2. The rapid detection device for fat content of bean products according to claim 1, wherein: be provided with the fly leaf in the shell, the fly leaf can be followed vertical direction and installed in the shell with moving, condenser pipe and fly leaf rigid coupling, be provided with down the depression bar on the fly leaf, can drive the fly leaf and remove through pulling down the depression bar, and then drive the condenser pipe and remove, make condenser pipe and beaker contact.

3. The rapid detection device for fat content of bean products according to claim 2, wherein: the end face of the condensing tube, which is contacted with the beaker, is provided with a sealing ring.

4. A rapid detection device for fat content of bean products according to claim 3, wherein: the lower pressure bar comprises a first bar section and a second bar section, wherein the first bar section is arranged along the vertical direction, the first bar section is fixedly arranged on the movable plate, the second bar section is arranged along the horizontal direction, the second bar section is fixedly connected with the first bar section, a locking bar is arranged on the shell and is parallel to the second bar section and perpendicular to the first bar section, a first friction surface is arranged on the first bar section, a second friction surface is arranged on the locking bar, the locking bar can move towards the direction close to the first bar section, the first friction surface is in friction fit with the second friction surface, the first bar section is limited to move, and the initial locking bar is in friction fit with the first bar section.

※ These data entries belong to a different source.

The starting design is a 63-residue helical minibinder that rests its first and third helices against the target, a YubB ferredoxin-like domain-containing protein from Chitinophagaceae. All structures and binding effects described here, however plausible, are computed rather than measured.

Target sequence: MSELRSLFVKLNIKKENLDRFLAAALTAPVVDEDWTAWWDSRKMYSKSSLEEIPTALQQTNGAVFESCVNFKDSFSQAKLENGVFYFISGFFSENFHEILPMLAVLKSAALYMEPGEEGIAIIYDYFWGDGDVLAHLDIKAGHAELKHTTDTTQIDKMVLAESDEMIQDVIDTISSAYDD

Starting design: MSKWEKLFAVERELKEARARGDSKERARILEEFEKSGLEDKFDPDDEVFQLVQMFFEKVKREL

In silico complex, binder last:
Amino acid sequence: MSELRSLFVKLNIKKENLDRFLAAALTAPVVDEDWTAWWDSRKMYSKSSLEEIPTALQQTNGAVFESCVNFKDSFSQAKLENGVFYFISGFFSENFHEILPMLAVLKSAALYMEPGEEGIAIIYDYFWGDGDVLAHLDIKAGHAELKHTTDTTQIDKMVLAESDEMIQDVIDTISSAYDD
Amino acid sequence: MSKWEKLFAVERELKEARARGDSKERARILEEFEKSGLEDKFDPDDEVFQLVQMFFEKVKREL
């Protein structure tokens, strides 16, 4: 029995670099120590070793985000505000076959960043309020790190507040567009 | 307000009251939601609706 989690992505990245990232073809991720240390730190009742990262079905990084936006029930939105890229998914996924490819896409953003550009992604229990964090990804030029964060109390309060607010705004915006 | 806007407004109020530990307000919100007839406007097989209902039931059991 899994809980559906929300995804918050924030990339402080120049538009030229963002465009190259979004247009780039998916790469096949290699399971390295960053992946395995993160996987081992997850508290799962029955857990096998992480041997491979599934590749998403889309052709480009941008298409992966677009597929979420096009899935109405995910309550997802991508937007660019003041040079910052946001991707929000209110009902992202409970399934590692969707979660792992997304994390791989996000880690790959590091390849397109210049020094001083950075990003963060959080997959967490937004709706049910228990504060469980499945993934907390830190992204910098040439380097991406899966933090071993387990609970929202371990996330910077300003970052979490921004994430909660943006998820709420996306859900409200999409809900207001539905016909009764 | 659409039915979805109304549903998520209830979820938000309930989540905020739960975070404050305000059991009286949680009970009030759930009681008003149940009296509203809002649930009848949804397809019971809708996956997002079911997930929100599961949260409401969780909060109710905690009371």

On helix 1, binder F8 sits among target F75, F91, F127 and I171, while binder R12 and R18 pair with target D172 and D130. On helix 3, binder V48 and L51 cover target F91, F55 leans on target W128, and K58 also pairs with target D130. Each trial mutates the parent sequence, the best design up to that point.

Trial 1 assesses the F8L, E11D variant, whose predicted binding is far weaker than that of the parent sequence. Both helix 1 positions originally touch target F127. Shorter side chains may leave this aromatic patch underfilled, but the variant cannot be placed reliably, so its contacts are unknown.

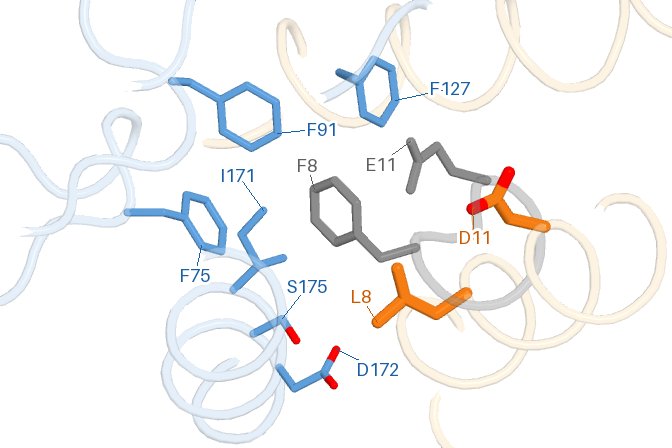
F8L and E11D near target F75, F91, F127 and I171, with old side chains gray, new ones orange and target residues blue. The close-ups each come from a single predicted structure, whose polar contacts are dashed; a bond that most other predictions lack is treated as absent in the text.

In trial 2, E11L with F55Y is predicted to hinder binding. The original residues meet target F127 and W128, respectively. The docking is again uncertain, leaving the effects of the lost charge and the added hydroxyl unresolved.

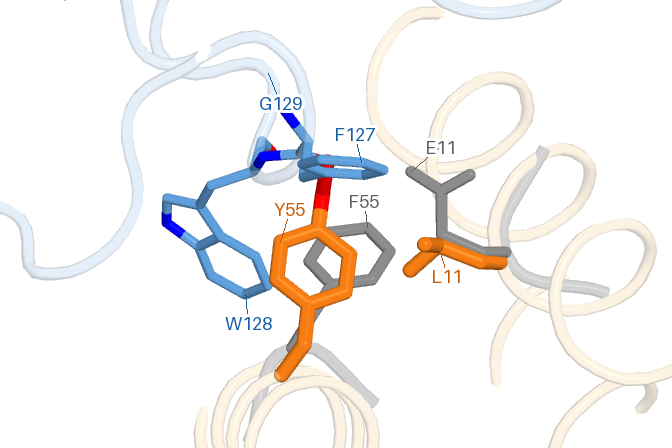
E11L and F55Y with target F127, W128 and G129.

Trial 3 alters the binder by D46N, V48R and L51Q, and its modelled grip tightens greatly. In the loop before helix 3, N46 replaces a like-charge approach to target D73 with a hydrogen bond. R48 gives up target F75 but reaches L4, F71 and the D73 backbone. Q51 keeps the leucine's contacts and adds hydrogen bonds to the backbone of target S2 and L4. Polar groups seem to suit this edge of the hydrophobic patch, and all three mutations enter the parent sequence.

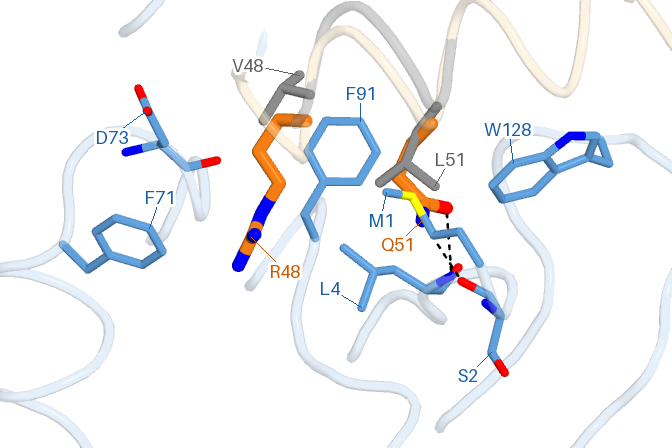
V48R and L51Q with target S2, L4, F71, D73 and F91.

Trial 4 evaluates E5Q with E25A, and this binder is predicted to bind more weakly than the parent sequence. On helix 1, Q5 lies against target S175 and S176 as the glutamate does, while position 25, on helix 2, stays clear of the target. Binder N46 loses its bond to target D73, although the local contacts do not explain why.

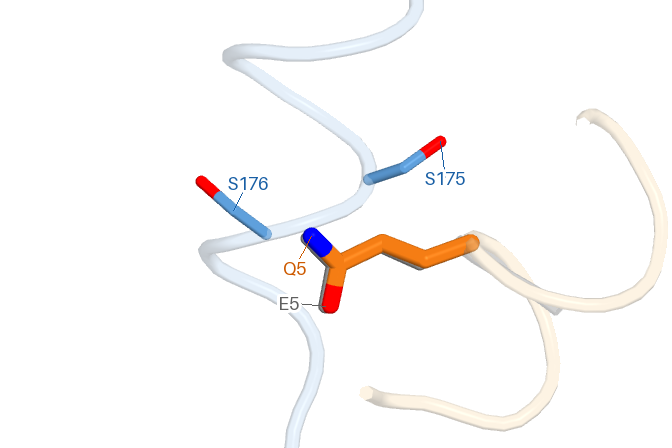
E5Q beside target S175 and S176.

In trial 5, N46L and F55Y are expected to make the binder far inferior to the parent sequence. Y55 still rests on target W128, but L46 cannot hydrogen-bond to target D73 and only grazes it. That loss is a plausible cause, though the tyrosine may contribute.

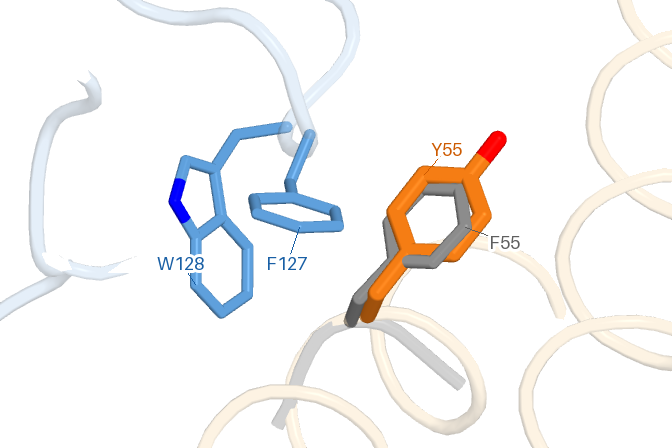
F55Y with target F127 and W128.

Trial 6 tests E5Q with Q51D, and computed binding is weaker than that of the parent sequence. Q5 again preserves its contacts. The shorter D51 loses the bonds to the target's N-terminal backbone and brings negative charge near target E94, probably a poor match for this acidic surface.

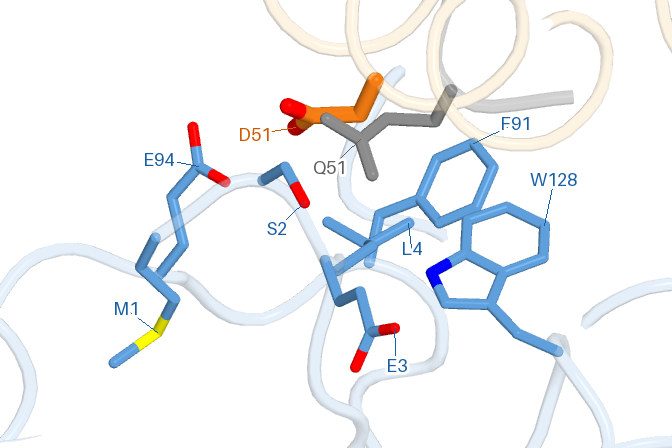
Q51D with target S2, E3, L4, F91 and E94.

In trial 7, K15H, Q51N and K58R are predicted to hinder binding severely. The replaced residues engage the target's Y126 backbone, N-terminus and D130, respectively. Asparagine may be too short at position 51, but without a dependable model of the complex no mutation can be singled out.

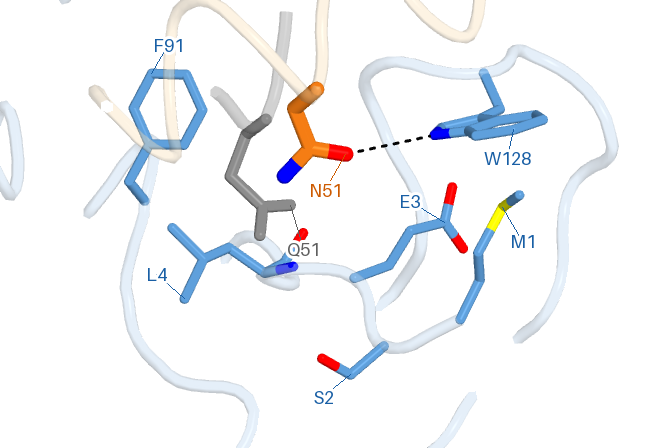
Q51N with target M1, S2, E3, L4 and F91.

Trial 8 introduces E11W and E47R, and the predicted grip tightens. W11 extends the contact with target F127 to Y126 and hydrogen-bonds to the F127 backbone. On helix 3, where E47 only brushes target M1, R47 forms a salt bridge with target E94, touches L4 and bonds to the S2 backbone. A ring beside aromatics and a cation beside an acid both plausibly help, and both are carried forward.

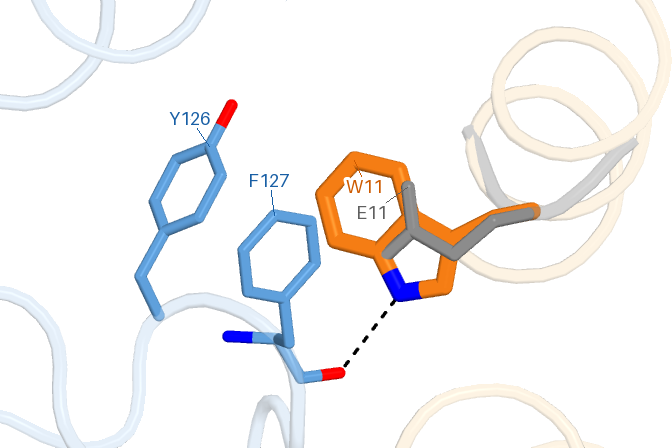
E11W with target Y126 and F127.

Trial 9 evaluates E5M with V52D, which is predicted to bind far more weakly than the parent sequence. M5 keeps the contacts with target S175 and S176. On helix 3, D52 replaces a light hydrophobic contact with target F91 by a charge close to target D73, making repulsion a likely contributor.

5. The rapid detection device for fat content of bean products according to claim 1, wherein: the mounting block is provided with a mounting groove, the mounting groove comprises a first groove section and two locking grooves, and the two locking grooves are respectively arranged at two ends of the first groove section and are communicated with the first groove section; the upper end of the extraction pipe is provided with two buckles which can be respectively embedded at two ends of the first groove section and are positioned at the joint of the first groove section and the locking groove; the locking groove is an arc groove, the arc groove extends along the rotation direction of the extraction pipe, and when the extraction pipe rotates around the axis of the extraction pipe, the locking groove can drive the buckle to rotate in the locking groove; the inside that one end was kept away from to two locking grooves is provided with first magnet respectively, is provided with two second magnets on two buckles respectively, and first magnet can with the actuation of second magnet.

6. The rapid detection device for fat content of bean products according to claim 1, wherein: still include control system, heating element is the hot plate, and the hot plate is installed in the shell, and the heating wire has been arranged to the hot plate inside, hot plate and control system electric connection, control system can heat the hot plate.